Like positivism and empiricism, the humanistic
approach begins with the individual and experience in
the construction of knowledge. The task of social
science is to enter into another’s taken-for-granted
world, to see reality through the other’s eyes, and to
acknowledge the other’s view as a valid source. Truth
is found in the subjective meanings that people assign
to their worlds, and explanation is the recovery of
their intentions. Thus, humanism advocated a selfconsciously
empathetic social science that did not
strive for the holy grail of objectivity but rather confronted
its own inevitable assumptions and biases.
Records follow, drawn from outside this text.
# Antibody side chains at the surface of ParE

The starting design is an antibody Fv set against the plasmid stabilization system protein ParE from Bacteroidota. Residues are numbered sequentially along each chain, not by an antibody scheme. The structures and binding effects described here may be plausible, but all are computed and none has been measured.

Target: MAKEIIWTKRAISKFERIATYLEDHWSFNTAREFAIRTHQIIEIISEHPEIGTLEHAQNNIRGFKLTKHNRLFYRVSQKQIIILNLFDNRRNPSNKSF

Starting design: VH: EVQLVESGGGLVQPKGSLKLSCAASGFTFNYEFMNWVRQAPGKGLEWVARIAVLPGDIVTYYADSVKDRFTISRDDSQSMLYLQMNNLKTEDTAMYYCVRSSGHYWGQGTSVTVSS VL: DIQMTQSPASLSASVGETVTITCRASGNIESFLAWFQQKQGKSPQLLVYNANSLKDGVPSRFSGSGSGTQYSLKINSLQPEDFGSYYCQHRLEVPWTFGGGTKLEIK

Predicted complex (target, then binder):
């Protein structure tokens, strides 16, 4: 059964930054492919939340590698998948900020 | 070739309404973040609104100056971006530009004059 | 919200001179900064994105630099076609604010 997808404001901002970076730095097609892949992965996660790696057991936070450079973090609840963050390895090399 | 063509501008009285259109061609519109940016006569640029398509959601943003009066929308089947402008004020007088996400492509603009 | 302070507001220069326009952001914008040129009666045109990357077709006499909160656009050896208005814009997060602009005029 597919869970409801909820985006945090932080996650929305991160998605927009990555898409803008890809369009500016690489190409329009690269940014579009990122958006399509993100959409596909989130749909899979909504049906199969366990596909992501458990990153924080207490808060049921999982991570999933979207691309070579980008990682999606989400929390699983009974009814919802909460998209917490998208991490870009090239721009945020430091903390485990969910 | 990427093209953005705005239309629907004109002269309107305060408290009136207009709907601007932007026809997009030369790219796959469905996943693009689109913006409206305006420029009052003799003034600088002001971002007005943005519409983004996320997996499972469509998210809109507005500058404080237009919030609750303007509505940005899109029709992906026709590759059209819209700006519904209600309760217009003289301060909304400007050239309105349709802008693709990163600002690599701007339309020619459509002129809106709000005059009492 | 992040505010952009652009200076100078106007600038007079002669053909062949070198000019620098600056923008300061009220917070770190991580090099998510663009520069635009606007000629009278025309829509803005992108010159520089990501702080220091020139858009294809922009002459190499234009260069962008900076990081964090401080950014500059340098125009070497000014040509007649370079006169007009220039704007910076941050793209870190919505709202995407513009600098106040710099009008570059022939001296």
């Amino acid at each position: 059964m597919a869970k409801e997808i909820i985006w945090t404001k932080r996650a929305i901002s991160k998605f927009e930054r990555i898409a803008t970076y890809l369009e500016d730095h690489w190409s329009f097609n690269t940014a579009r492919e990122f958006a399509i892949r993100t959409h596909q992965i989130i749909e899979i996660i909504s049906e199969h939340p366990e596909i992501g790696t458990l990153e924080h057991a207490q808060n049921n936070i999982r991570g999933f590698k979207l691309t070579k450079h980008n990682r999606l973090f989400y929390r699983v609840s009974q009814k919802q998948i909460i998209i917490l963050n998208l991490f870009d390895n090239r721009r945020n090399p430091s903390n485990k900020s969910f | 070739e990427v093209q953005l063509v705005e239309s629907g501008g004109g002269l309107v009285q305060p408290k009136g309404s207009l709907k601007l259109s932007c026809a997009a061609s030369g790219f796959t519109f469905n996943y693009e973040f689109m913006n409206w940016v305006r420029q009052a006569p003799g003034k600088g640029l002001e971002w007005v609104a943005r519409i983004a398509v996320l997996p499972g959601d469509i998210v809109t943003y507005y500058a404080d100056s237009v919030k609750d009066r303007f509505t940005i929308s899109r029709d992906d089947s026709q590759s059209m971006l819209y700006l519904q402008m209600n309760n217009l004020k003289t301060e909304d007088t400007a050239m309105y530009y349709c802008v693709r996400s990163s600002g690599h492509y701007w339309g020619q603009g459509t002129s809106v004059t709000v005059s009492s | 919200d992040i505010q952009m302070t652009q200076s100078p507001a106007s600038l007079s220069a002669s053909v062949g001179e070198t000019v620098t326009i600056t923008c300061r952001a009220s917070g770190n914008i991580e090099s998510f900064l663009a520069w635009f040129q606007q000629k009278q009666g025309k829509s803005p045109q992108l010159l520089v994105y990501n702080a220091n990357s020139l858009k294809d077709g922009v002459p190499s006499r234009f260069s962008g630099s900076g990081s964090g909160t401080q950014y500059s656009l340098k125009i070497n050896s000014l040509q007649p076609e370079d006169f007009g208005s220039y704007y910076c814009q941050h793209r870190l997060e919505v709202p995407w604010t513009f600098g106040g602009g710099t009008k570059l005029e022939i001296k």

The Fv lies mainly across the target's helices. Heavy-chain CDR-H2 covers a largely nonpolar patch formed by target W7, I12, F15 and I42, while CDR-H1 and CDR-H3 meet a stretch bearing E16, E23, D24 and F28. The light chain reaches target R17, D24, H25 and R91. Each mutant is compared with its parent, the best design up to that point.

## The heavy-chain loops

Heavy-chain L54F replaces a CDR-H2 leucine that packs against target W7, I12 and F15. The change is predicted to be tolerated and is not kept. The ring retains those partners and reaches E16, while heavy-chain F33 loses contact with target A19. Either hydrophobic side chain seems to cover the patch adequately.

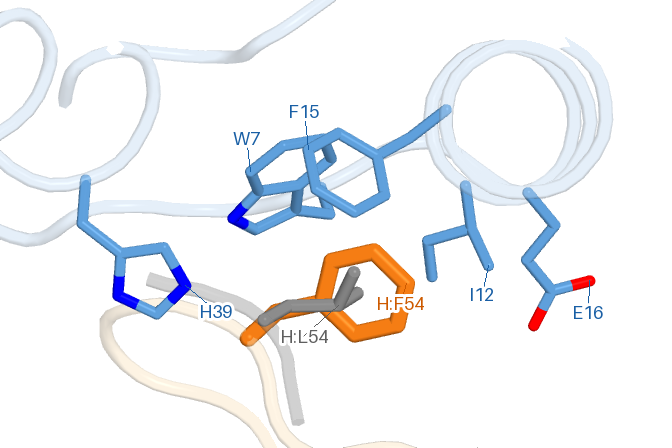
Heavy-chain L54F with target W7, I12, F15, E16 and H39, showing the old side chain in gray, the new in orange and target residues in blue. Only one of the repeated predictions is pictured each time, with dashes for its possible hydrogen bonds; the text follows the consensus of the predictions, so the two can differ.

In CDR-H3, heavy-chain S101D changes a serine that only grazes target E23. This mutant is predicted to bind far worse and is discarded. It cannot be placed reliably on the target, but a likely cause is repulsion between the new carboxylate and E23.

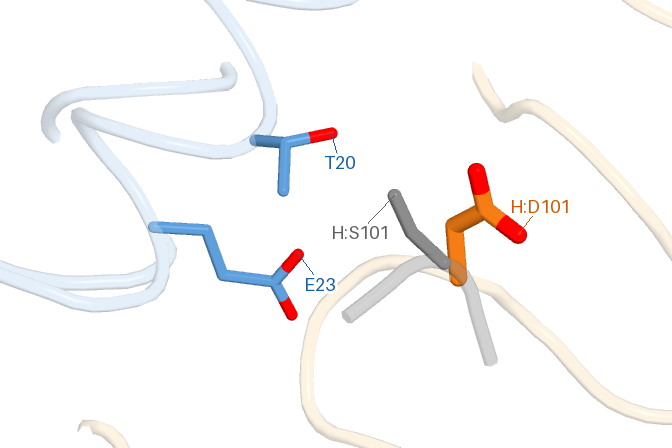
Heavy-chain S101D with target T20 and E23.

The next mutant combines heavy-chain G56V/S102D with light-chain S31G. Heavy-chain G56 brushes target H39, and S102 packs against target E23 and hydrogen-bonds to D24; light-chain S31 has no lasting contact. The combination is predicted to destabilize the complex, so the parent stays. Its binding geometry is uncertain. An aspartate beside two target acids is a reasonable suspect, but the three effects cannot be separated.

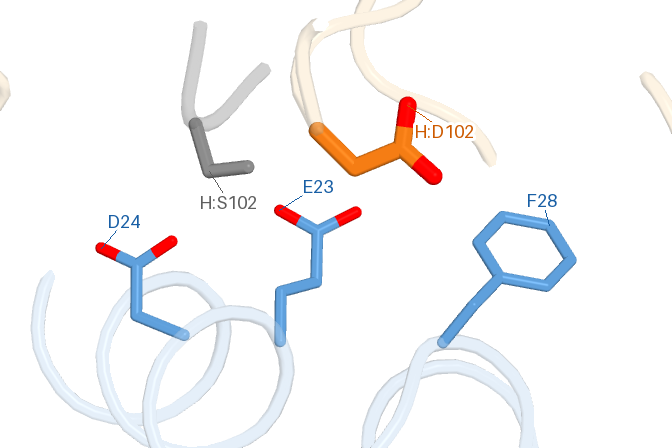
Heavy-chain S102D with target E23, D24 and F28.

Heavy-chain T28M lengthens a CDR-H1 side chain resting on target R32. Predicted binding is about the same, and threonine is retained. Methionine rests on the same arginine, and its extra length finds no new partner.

This approach forces researchers to acknowledge both
the subjectivity of the observer and the subjectivity of
the observed—to question their own assumptions and
biases—rendering the old subject/object dichotomy
false and inserting the researcher into the research
process. In so doing, humanism confronted social
science with the need to clarify the ethics and morals
of the observer, making clear his or her positionality
in the research process. It also legitimated the use of
qualitative research methods, such as participant
observation and case studies, that sought to uncover
the views of subjects Humanistic thought has a long history in the discipline
of geography. During the early 20th century,
French cultural geography owed much to Paul Vidal
de la Blache, who studied the unity of culture and
landscape in terms of the lifestyles (genres de vie) in
small rural areas called pays, uniting land and life
through an understanding of how consciousness and
the earth are deeply intertwined. During the 1960s and
1970s, several authors made major contributions to
the American literature on humanistic geography.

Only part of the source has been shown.